Course description: Reaction-diffusion (RD) equations have found applications in numerous fields, from physics and chemistry, being the most classical, to sociology, being the most recent.  While reaction-diffusion models are vast simplifications of reality, there is much one can learn about many complex systems which we constantly struggle to understand.  This class will focus on the application of such models to numerous fields, focusing on biology, ecology, and criminology.  While exploring how different phenomena are modeled though RD equations (or systems) we will learn some of the theory and techniques necessary to analyze these type of models and this will enable us to draw conclusions about the real world applications.  Such techniques will include singular perturbation theory, maximum principles, linear stability/instability analysis, to name a few.  This class is aimed at students interested in modeling systems in biology, physics, chemistry, ecology, and sociology, with a strong mathematical inclination.  We will assume a solid understanding of ordinary differential equations and linear algebra.

Meeting times:  Tuesday and Thursday from  2:00-3:15 in PH 367.

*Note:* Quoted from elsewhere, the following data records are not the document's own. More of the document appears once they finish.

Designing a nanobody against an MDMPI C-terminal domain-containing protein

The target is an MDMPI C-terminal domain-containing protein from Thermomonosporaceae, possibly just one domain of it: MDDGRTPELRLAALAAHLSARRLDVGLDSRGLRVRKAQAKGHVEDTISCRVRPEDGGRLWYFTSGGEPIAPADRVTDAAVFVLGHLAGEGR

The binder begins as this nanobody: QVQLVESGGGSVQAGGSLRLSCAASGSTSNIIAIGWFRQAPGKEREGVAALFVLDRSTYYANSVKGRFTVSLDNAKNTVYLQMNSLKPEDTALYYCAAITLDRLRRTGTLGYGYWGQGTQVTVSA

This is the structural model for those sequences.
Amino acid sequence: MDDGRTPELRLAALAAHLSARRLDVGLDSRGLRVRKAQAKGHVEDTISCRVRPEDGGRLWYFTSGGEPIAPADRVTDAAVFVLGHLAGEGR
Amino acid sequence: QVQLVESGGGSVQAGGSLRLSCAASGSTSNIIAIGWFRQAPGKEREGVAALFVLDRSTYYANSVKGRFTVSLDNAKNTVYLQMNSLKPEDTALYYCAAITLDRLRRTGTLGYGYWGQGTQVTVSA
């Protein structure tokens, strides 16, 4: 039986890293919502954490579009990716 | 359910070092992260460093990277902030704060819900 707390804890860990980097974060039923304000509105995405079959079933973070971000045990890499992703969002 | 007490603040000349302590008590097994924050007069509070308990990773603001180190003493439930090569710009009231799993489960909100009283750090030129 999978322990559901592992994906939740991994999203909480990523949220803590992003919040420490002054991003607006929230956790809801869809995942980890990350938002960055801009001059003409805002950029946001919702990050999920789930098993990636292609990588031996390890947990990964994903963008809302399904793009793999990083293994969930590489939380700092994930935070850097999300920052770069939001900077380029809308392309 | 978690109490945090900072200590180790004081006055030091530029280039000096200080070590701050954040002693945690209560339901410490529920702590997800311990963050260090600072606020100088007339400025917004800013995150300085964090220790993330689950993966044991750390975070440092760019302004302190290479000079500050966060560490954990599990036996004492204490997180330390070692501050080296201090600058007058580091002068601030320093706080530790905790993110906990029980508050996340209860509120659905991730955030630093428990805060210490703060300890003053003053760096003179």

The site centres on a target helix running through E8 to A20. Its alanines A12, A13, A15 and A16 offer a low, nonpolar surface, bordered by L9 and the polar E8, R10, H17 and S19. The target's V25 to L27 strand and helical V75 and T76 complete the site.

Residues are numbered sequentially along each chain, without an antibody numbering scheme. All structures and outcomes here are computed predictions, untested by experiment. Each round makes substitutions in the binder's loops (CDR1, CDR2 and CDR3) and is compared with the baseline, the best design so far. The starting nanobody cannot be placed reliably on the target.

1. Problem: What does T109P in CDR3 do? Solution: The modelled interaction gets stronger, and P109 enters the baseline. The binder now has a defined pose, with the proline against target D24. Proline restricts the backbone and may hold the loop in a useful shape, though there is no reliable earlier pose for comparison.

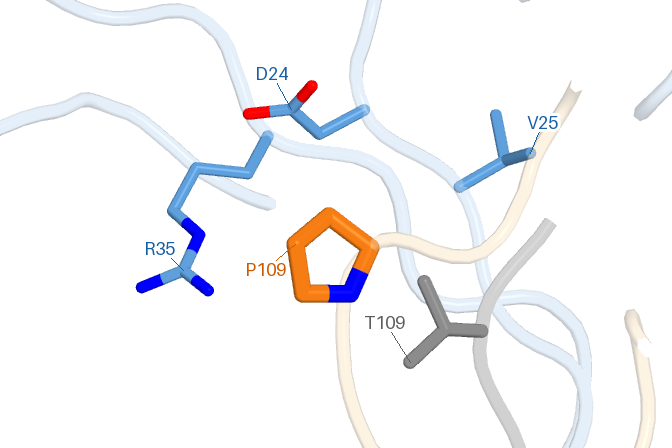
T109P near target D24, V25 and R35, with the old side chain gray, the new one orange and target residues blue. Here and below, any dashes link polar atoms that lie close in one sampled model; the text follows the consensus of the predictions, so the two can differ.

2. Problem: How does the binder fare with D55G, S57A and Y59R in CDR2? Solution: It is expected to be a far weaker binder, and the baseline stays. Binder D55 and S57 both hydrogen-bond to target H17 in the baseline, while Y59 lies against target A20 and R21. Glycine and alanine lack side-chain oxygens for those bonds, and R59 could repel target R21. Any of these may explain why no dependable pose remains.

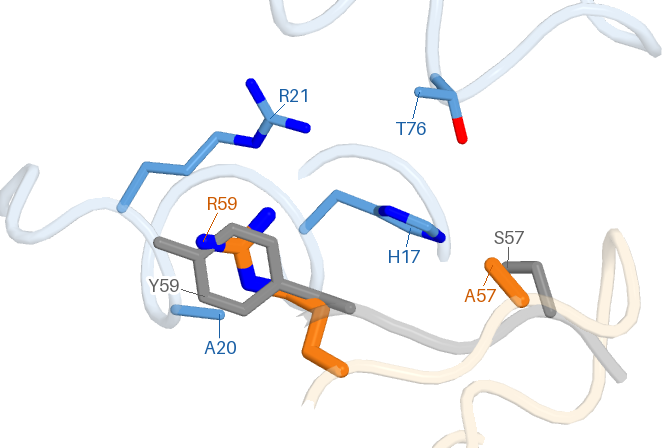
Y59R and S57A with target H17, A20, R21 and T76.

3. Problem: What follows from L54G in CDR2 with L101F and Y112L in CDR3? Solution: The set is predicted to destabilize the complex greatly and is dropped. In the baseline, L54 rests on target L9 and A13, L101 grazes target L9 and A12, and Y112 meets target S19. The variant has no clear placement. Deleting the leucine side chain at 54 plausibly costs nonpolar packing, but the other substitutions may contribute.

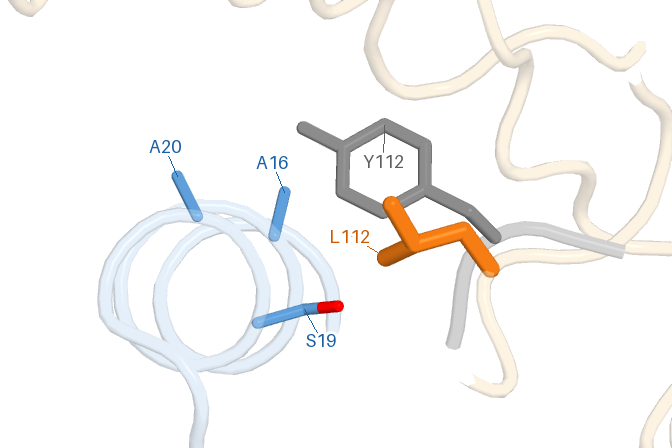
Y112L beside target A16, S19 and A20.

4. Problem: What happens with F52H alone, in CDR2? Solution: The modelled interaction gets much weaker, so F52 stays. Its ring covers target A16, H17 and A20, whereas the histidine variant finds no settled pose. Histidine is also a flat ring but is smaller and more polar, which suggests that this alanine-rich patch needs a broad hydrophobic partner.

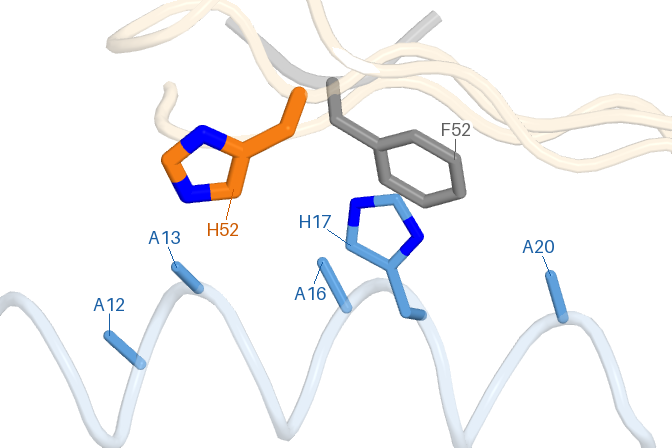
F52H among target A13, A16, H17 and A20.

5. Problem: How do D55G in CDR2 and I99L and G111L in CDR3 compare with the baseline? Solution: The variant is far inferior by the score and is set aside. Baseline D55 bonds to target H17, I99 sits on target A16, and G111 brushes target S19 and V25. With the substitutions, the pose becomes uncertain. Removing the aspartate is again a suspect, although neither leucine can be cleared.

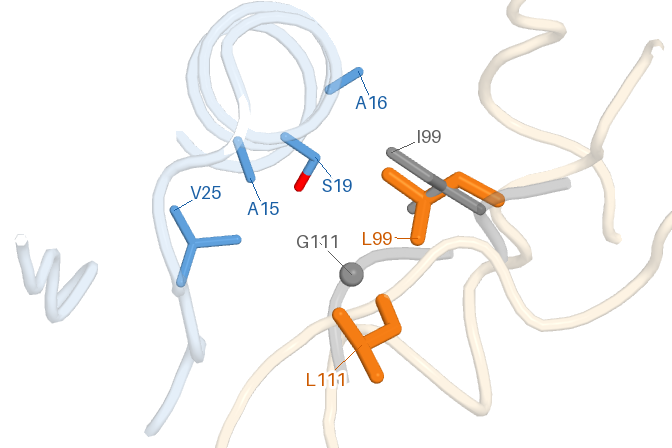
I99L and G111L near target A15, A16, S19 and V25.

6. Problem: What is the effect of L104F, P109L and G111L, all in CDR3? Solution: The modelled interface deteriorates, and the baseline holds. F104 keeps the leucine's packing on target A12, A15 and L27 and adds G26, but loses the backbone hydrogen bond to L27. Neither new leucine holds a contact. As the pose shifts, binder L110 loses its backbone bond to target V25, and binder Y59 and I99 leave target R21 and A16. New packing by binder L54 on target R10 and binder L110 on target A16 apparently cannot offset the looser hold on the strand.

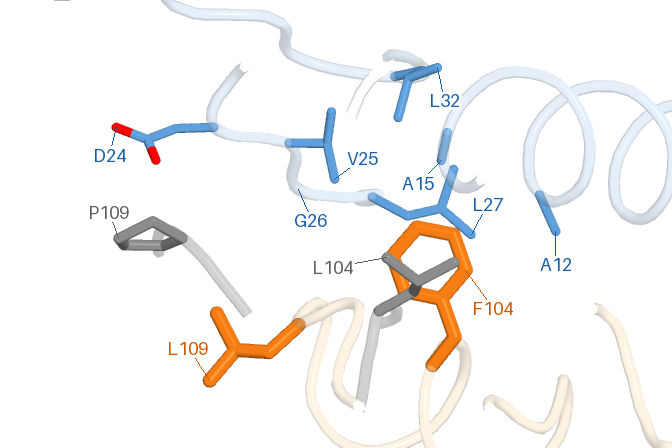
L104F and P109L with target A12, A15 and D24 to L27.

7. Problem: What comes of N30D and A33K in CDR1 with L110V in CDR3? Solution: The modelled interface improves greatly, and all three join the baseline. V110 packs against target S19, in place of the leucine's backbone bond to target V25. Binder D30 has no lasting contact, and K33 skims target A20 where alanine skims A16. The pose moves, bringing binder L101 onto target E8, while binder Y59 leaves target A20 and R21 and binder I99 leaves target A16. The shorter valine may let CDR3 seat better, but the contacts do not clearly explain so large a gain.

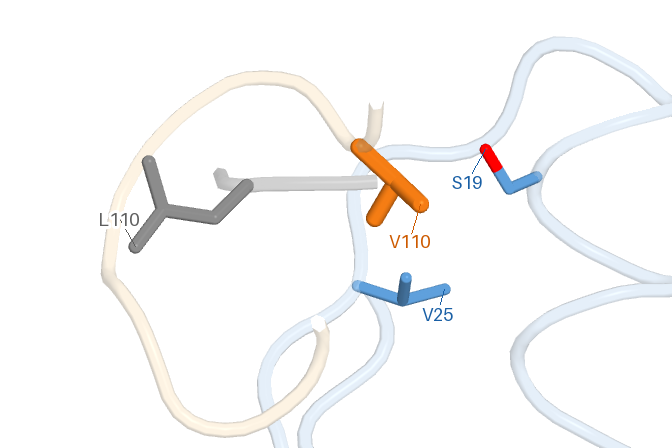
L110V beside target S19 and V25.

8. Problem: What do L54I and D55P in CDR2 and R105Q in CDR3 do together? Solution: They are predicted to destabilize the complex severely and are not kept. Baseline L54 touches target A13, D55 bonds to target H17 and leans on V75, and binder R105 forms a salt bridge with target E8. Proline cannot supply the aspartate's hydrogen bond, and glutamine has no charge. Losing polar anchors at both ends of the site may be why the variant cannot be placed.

Office Hours:  T and Th from 3:30-4:30 pm, W from 10 – 11 am in PH 314 or by appointment.

Tentative Course Outline:  I hope to be able to cover these topics (tentatively in this order)

  • Introduction to reaction-diffusion equations
  • ODE theory
  • Maximum/comparison principles
  • Separation of variables
  • Critical patch problem
  • Traveling wave solutions
  • Pattern formation
  • Brain tumor growth models
  • Reaction-diffusion equations in the social sciences
  • Singular perturbation theory
  • Neural-network models

Exams: The final exam will consist of student presentations.

Updated course outline:

  • Feb 14: Finish proof of critical patch problem and excitable systems (reference [BR]).
  • Feb 16: Fisher-KPP and excitable systems in higher dimensions (reference [BR]).
  • Feb 21: Traveling wave solutions: existence of fronts (references [MR1- Ch 13]).
  • Feb 22: Wave speed and wave profile (reference [MR1- Ch 13]).
  • Feb 28: More traveling wave examples (predator-prey system) [MR1- Ch 13]; waves in excitable media [KS- Ch 5,6]
  • March 2: Waves in excitable media [KS- Ch 5,6]
  • March 7:Traveling Pulse (singular perturbation theory); global behavior of nerve propagation [KS- Ch 5,6]
  • March 9:  Pattern Formation [MR2 – Ch 2]
  • March 21:



[BR]  N. Britton. Reaction-Diffusion Equations and Their Applications to Biology. Academic Press, 1986.

[MR1]  J. Murray. Mathematical Biology, I: An Introduction. Springer, 2002.

[MR2]  J. Murray. Mathematical Biology II Spatial Models and Biomedical Applications.

[EK]  L. Edelstein-Keshet. Mathematical models in biology. McGraw-Hill, 1997.

[KS] J. Keener and J. Sneyd.  Mathematical physiology. I: Cellular Physiology 2009.